> WHAT NEEDS TO BE DONE:
Nothing in the records may be changed; retype them in full.
━━ PROVIDED RECORDS ━━
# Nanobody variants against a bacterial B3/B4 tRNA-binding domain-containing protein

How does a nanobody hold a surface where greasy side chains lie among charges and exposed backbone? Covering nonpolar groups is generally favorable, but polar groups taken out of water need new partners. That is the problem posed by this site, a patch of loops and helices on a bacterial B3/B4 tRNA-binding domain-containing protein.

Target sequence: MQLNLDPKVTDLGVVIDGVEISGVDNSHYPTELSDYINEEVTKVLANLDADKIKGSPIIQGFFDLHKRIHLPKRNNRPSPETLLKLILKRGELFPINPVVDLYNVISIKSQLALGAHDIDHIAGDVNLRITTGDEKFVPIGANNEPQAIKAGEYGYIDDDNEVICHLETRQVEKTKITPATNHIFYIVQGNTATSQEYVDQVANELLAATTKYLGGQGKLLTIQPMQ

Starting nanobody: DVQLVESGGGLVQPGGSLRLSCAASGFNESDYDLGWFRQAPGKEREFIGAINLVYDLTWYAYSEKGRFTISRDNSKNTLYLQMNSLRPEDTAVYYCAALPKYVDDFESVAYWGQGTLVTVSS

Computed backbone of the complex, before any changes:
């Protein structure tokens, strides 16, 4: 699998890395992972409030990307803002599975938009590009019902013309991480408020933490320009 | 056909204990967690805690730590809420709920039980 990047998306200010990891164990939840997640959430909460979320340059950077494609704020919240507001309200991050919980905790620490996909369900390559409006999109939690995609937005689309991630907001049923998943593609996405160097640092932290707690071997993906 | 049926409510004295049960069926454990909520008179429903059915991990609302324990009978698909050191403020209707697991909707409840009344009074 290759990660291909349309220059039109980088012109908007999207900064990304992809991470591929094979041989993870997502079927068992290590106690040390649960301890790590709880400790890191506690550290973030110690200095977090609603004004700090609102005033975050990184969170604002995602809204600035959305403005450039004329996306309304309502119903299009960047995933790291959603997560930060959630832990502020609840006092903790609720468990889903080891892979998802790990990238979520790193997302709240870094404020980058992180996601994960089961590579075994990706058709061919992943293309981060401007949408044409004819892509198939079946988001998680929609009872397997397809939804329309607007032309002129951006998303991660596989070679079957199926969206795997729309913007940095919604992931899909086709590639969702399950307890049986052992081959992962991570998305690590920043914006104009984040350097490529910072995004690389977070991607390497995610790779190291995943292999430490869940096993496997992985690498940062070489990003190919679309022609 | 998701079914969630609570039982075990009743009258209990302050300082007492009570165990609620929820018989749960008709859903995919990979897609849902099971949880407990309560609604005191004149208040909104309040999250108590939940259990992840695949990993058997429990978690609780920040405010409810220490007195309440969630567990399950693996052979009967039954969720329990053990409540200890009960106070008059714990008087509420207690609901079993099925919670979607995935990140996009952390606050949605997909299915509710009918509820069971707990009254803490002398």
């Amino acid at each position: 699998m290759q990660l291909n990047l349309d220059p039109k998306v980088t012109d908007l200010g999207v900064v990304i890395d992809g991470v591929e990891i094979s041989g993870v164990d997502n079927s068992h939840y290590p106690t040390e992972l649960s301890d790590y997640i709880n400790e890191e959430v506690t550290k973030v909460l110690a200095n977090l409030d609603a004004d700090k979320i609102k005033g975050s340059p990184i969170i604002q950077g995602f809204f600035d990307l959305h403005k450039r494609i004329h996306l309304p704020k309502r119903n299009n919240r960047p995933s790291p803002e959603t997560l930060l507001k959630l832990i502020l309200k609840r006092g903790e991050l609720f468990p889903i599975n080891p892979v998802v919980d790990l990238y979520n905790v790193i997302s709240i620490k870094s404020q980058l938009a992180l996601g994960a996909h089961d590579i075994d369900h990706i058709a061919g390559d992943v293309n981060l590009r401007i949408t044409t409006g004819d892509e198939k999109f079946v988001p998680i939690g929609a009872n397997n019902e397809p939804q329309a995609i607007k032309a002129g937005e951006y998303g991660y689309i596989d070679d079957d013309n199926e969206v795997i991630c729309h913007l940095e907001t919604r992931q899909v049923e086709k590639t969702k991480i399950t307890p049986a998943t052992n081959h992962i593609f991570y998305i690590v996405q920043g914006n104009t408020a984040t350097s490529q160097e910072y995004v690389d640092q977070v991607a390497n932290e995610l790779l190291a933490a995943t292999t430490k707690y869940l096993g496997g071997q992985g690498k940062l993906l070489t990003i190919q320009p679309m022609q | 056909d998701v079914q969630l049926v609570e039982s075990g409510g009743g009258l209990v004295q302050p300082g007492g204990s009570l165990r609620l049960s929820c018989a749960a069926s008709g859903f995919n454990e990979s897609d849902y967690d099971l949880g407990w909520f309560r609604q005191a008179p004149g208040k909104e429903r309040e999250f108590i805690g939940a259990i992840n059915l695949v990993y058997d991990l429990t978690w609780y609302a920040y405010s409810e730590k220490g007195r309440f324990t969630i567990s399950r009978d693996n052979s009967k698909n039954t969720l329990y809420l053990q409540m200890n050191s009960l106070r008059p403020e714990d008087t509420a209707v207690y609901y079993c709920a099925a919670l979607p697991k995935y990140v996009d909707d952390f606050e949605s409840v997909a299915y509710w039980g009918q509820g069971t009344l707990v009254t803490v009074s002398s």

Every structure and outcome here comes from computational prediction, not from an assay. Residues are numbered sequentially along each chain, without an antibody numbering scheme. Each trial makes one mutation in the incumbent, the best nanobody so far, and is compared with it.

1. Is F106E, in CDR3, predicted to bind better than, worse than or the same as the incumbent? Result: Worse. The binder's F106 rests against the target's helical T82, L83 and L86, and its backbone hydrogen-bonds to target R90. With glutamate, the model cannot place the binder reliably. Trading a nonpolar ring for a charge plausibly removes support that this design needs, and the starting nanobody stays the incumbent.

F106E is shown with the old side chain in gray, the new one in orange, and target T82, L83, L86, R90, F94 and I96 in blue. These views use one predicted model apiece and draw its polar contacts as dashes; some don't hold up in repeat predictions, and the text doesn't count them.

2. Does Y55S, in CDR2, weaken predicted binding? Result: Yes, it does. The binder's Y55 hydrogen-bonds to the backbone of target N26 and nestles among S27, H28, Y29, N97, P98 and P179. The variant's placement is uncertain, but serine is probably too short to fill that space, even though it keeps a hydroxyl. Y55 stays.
━━━
> RESPONSE TO THE EXERCISE:
# Nanobody variants against a bacterial B3/B4 tRNA-binding domain-containing protein

How does a nanobody hold a surface where greasy side chains lie among charges and exposed backbone? Covering nonpolar groups is generally favorable, but polar groups taken out of water need new partners. That is the problem posed by this site, a patch of loops and helices on a bacterial B3/B4 tRNA-binding domain-containing protein.

Target sequence: MQLNLDPKVTDLGVVIDGVEISGVDNSHYPTELSDYINEEVTKVLANLDADKIKGSPIIQGFFDLHKRIHLPKRNNRPSPETLLKLILKRGELFPINPVVDLYNVISIKSQLALGAHDIDHIAGDVNLRITTGDEKFVPIGANNEPQAIKAGEYGYIDDDNEVICHLETRQVEKTKITPATNHIFYIVQGNTATSQEYVDQVANELLAATTKYLGGQGKLLTIQPMQ

Starting nanobody: DVQLVESGGGLVQPGGSLRLSCAASGFNESDYDLGWFRQAPGKEREFIGAINLVYDLTWYAYSEKGRFTISRDNSKNTLYLQMNSLRPEDTAVYYCAALPKYVDDFESVAYWGQGTLVTVSS

Computed backbone of the complex, before any changes:
């Protein structure tokens, strides 16, 4: 699998890395992972409030990307803002599975938009590009019902013309991480408020933490320009 | 056909204990967690805690730590809420709920039980 990047998306200010990891164990939840997640959430909460979320340059950077494609704020919240507001309200991050919980905790620490996909369900390559409006999109939690995609937005689309991630907001049923998943593609996405160097640092932290707690071997993906 | 049926409510004295049960069926454990909520008179429903059915991990609302324990009978698909050191403020209707697991909707409840009344009074 290759990660291909349309220059039109980088012109908007999207900064990304992809991470591929094979041989993870997502079927068992290590106690040390649960301890790590709880400790890191506690550290973030110690200095977090609603004004700090609102005033975050990184969170604002995602809204600035959305403005450039004329996306309304309502119903299009960047995933790291959603997560930060959630832990502020609840006092903790609720468990889903080891892979998802790990990238979520790193997302709240870094404020980058992180996601994960089961590579075994990706058709061919992943293309981060401007949408044409004819892509198939079946988001998680929609009872397997397809939804329309607007032309002129951006998303991660596989070679079957199926969206795997729309913007940095919604992931899909086709590639969702399950307890049986052992081959992962991570998305690590920043914006104009984040350097490529910072995004690389977070991607390497995610790779190291995943292999430490869940096993496997992985690498940062070489990003190919679309022609 | 998701079914969630609570039982075990009743009258209990302050300082007492009570165990609620929820018989749960008709859903995919990979897609849902099971949880407990309560609604005191004149208040909104309040999250108590939940259990992840695949990993058997429990978690609780920040405010409810220490007195309440969630567990399950693996052979009967039954969720329990053990409540200890009960106070008059714990008087509420207690609901079993099925919670979607995935990140996009952390606050949605997909299915509710009918509820069971707990009254803490002398």
């Amino acid at each position: 699998m290759q990660l291909n990047l349309d220059p039109k998306v980088t012109d908007l200010g999207v900064v990304i890395d992809g991470v591929e990891i094979s041989g993870v164990d997502n079927s068992h939840y290590p106690t040390e992972l649960s301890d790590y997640i709880n400790e890191e959430v506690t550290k973030v909460l110690a200095n977090l409030d609603a004004d700090k979320i609102k005033g975050s340059p990184i969170i604002q950077g995602f809204f600035d990307l959305h403005k450039r494609i004329h996306l309304p704020k309502r119903n299009n919240r960047p995933s790291p803002e959603t997560l930060l507001k959630l832990i502020l309200k609840r006092g903790e991050l609720f468990p889903i599975n080891p892979v998802v919980d790990l990238y979520n905790v790193i997302s709240i620490k870094s404020q980058l938009a992180l996601g994960a996909h089961d590579i075994d369900h990706i058709a061919g390559d992943v293309n981060l590009r401007i949408t044409t409006g004819d892509e198939k999109f079946v988001p998680i939690g929609a009872n397997n019902e397809p939804q329309a995609i607007k032309a002129g937005e951006y998303g991660y689309i596989d070679d079957d013309n199926e969206v795997i991630c729309h913007l940095e907001t919604r992931q899909v049923e086709k590639t969702k991480i399950t307890p049986a998943t052992n081959h992962i593609f991570y998305i690590v996405q920043g914006n104009t408020a984040t350097s490529q160097e910072y995004v690389d640092q977070v991607a390497n932290e995610l790779l190291a933490a995943t292999t430490k707690y869940l096993g496997g071997q992985g690498k940062l993906l070489t990003i190919q320009p679309m022609q | 056909d998701v079914q969630l049926v609570e039982s075990g409510g009743g009258l209990v004295q302050p300082g007492g204990s009570l165990r609620l049960s929820c018989a749960a069926s008709g859903f995919n454990e990979s897609d849902y967690d099971l949880g407990w909520f309560r609604q005191a008179p004149g208040k909104e429903r309040e999250f108590i805690g939940a259990i992840n059915l695949v990993y058997d991990l429990t978690w609780y609302a920040y405010s409810e730590k220490g007195r309440f324990t969630i567990s399950r009978d693996n052979s009967k698909n039954t969720l329990y809420l053990q409540m200890n050191s009960l106070r008059p403020e714990d008087t509420a209707v207690y609901y079993c709920a099925a919670l979607p697991k995935y990140v996009d909707d952390f606050e949605s409840v997909a299915y509710w039980g009918q509820g069971t009344l707990v009254t803490v009074s002398s």

Every structure and outcome here comes from computational prediction, not from an assay. Residues are numbered sequentially along each chain, without an antibody numbering scheme. Each trial makes one mutation in the incumbent, the best nanobody so far, and is compared with it.

1. Is F106E, in CDR3, predicted to bind better than, worse than or the same as the incumbent? Result: Worse. The binder's F106 rests against the target's helical T82, L83 and L86, and its backbone hydrogen-bonds to target R90. With glutamate, the model cannot place the binder reliably. Trading a nonpolar ring for a charge plausibly removes support that this design needs, and the starting nanobody stays the incumbent.

F106E is shown with the old side chain in gray, the new one in orange, and target T82, L83, L86, R90, F94 and I96 in blue. These views use one predicted model apiece and draw its polar contacts as dashes; some don't hold up in repeat predictions, and the text doesn't count them.

2. Does Y55S, in CDR2, weaken predicted binding? Result: Yes, it does. The binder's Y55 hydrogen-bonds to the backbone of target N26 and nestles among S27, H28, Y29, N97, P98 and P179. The variant's placement is uncertain, but serine is probably too short to fill that space, even though it keeps a hydroxyl. Y55 stays.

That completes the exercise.